De rechtbank oordeelt dat de minister ten onrechte heeft bepaald dat eiser naar Roemenië moet terugkeren, aangezien het hier gaat om een verwijderingsbesluit en niet om een terugkeerbesluit. De rechtbank laat het bestreden besluit voor het overige in stand, omdat de minister terecht heeft vastgesteld dat eiser geen rechtmatig verblijf meer heeft. De rechtbank concludeert dat de verwijderingsmaatregel niet onduidelijk is en dat de minister niet verplicht was om een belangenafweging te maken bij het vaststellen van de vertrektermijn. Eiser heeft geen concrete feiten aangedragen die een langere vertrektermijn rechtvaardigen.

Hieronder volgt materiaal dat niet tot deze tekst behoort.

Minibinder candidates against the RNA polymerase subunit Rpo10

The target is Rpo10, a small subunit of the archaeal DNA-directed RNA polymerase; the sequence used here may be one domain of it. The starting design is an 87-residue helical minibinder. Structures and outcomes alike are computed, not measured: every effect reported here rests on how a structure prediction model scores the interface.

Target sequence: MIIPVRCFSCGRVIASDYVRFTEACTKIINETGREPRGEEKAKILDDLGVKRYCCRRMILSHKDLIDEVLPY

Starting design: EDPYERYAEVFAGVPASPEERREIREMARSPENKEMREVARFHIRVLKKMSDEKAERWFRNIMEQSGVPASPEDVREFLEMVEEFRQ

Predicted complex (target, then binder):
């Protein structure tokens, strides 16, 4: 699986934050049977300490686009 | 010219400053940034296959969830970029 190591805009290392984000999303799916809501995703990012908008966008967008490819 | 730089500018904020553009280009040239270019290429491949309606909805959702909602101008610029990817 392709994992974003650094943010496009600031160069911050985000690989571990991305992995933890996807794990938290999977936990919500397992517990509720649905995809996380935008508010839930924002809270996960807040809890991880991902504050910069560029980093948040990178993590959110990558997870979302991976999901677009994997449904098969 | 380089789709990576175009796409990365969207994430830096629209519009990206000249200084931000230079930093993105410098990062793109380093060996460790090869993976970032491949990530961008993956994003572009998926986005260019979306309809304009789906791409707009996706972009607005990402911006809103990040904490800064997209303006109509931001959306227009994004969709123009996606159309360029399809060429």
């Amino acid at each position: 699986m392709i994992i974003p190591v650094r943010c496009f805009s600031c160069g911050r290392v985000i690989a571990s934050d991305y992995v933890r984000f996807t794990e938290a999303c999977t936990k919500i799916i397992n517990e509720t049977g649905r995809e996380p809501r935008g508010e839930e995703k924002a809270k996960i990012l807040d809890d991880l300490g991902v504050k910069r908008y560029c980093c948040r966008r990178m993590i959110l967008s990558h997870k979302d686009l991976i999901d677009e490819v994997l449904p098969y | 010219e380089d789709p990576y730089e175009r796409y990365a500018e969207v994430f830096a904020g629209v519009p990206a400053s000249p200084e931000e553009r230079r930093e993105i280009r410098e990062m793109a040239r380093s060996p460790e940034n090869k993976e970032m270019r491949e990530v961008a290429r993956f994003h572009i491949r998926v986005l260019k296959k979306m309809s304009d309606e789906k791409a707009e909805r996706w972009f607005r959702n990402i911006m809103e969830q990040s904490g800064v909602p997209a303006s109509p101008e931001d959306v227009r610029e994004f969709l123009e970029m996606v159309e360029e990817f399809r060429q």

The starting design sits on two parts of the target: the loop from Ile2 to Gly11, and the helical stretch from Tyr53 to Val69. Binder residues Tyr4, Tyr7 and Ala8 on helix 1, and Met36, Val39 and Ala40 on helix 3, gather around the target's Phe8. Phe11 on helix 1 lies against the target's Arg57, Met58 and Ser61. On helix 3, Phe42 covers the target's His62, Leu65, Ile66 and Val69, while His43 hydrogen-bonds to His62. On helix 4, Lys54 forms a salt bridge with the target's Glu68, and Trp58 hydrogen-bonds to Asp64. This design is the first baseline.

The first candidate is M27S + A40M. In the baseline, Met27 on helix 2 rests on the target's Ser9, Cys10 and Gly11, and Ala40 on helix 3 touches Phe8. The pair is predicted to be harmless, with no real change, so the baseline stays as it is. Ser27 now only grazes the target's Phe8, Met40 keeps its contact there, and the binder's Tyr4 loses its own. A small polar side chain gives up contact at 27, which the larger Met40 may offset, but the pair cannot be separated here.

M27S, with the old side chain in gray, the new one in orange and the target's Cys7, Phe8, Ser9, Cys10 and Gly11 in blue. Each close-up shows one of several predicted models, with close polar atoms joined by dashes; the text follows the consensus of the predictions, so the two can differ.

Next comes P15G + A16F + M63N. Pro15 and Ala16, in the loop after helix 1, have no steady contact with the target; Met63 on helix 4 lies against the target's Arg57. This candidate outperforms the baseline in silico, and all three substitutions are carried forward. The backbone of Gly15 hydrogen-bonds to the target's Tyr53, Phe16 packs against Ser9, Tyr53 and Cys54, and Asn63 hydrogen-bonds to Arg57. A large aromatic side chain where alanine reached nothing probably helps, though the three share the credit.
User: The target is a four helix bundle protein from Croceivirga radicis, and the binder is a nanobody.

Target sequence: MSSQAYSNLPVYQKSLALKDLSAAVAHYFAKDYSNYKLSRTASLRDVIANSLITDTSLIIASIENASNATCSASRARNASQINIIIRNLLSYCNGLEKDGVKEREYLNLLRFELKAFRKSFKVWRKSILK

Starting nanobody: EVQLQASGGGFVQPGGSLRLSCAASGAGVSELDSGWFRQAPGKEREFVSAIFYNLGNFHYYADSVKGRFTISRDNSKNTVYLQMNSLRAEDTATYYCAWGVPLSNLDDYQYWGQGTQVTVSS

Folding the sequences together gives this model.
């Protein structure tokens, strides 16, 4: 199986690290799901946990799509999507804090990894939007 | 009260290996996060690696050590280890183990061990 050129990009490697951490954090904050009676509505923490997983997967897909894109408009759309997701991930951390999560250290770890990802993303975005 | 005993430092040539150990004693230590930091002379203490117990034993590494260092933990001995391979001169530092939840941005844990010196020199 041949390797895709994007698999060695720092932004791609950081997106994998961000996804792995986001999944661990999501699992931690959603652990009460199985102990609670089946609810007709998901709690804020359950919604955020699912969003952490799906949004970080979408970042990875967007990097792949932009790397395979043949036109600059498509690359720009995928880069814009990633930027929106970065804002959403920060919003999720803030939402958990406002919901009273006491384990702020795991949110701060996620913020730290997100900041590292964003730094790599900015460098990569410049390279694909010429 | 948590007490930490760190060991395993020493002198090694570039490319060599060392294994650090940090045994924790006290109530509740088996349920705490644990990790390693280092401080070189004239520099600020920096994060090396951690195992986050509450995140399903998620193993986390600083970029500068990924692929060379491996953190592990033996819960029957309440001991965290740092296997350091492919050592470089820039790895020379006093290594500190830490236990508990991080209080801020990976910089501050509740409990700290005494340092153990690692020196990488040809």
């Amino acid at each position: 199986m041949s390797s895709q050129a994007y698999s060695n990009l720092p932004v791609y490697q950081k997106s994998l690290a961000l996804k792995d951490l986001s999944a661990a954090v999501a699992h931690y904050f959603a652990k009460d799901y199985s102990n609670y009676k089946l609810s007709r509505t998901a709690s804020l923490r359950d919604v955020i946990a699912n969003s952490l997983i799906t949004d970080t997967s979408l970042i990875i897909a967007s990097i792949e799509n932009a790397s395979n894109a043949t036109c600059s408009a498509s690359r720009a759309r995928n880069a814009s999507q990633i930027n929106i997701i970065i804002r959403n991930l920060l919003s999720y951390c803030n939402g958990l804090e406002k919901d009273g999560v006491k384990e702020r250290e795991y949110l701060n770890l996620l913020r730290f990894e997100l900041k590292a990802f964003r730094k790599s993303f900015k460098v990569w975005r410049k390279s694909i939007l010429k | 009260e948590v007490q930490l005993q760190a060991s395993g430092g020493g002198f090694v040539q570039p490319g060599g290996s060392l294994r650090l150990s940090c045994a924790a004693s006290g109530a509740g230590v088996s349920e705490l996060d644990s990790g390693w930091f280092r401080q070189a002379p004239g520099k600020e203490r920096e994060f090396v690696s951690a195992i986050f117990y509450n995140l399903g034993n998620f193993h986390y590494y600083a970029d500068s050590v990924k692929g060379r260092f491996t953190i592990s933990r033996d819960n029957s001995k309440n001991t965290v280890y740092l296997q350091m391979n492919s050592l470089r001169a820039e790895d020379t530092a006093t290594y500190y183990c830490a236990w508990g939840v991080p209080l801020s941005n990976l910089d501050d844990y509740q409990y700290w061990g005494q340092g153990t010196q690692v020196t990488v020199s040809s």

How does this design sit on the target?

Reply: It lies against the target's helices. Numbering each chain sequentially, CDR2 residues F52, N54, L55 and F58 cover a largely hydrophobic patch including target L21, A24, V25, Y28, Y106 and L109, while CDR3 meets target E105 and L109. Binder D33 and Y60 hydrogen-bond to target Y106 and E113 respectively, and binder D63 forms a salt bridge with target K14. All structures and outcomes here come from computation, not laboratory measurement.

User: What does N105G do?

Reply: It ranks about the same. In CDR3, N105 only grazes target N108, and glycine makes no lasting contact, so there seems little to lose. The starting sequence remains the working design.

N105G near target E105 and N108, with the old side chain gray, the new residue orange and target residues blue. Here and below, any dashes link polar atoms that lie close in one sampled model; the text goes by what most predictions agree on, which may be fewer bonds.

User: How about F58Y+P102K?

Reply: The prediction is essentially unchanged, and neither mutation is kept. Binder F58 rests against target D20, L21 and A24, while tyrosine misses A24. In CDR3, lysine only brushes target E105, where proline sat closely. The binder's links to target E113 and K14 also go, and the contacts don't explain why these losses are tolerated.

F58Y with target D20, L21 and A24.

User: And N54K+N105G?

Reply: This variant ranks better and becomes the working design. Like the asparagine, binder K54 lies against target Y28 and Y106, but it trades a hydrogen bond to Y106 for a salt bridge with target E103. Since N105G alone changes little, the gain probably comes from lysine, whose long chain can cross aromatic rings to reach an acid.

De rechtbank verklaart het beroep gegrond, vernietigt het bestreden besluit voor zover het de terugkeer naar Roemenië betreft, en laat het besluit voor de rest in stand. Eiser moet Nederland verlaten binnen de gestelde termijn. De rechtbank wijst ook op de proceskostenvergoeding van € 1.814,- aan eiser, en verklaart het verzoek om een voorlopige voorziening niet-ontvankelijk, nu er uitspraak is gedaan in het beroep.

Uitspraak

RECHTBANK DEN HAAG
Bestuursrecht
zaaknummers: NL25.662 (beroep) en NL25.664 (voorlopige voorziening)
uitspraak van de enkelvoudige kamer en de voorzieningenrechter in de zaken tussen
[eiser], V-nummer: [v-nummer] , eiser/verzoeker (hierna: eiser)
(gemachtigde: mr. A.M.V. Bandhoe),
en

de minister van Asiel en Migratie, verweerder

(gemachtigde: Ch. R. Vink).

Inleiding

1.1.
In deze uitspraak beoordeelt de rechtbank het beroep van eiser tegen verweerders vaststelling dat hij geen rechtmatig verblijf meer heeft in Nederland op grond van het Unierecht. Verweerder heeft dit vastgesteld in het primaire besluit van 10 september 2024. Met het bestreden besluit van 18 december 2024 op het bezwaar van eiser is verweerder bij dat besluit gebleven. Ook beoordeelt de voorzieningenrechter in deze uitspraak het verzoek van eiser om een voorlopige voorziening.
1.2.
Verweerder heeft op het beroep gereageerd met een verweerschrift.
1.3.
De rechtbank heeft partijen laten weten dat zij een zitting niet nodig vindt en heeft gevraagd of partijen het daarmee eens zijn. Omdat partijen daarna niet om een zitting hebben gevraagd, heeft de rechtbank het onderzoek gesloten en de zaak niet behandeld op een zitting. [1]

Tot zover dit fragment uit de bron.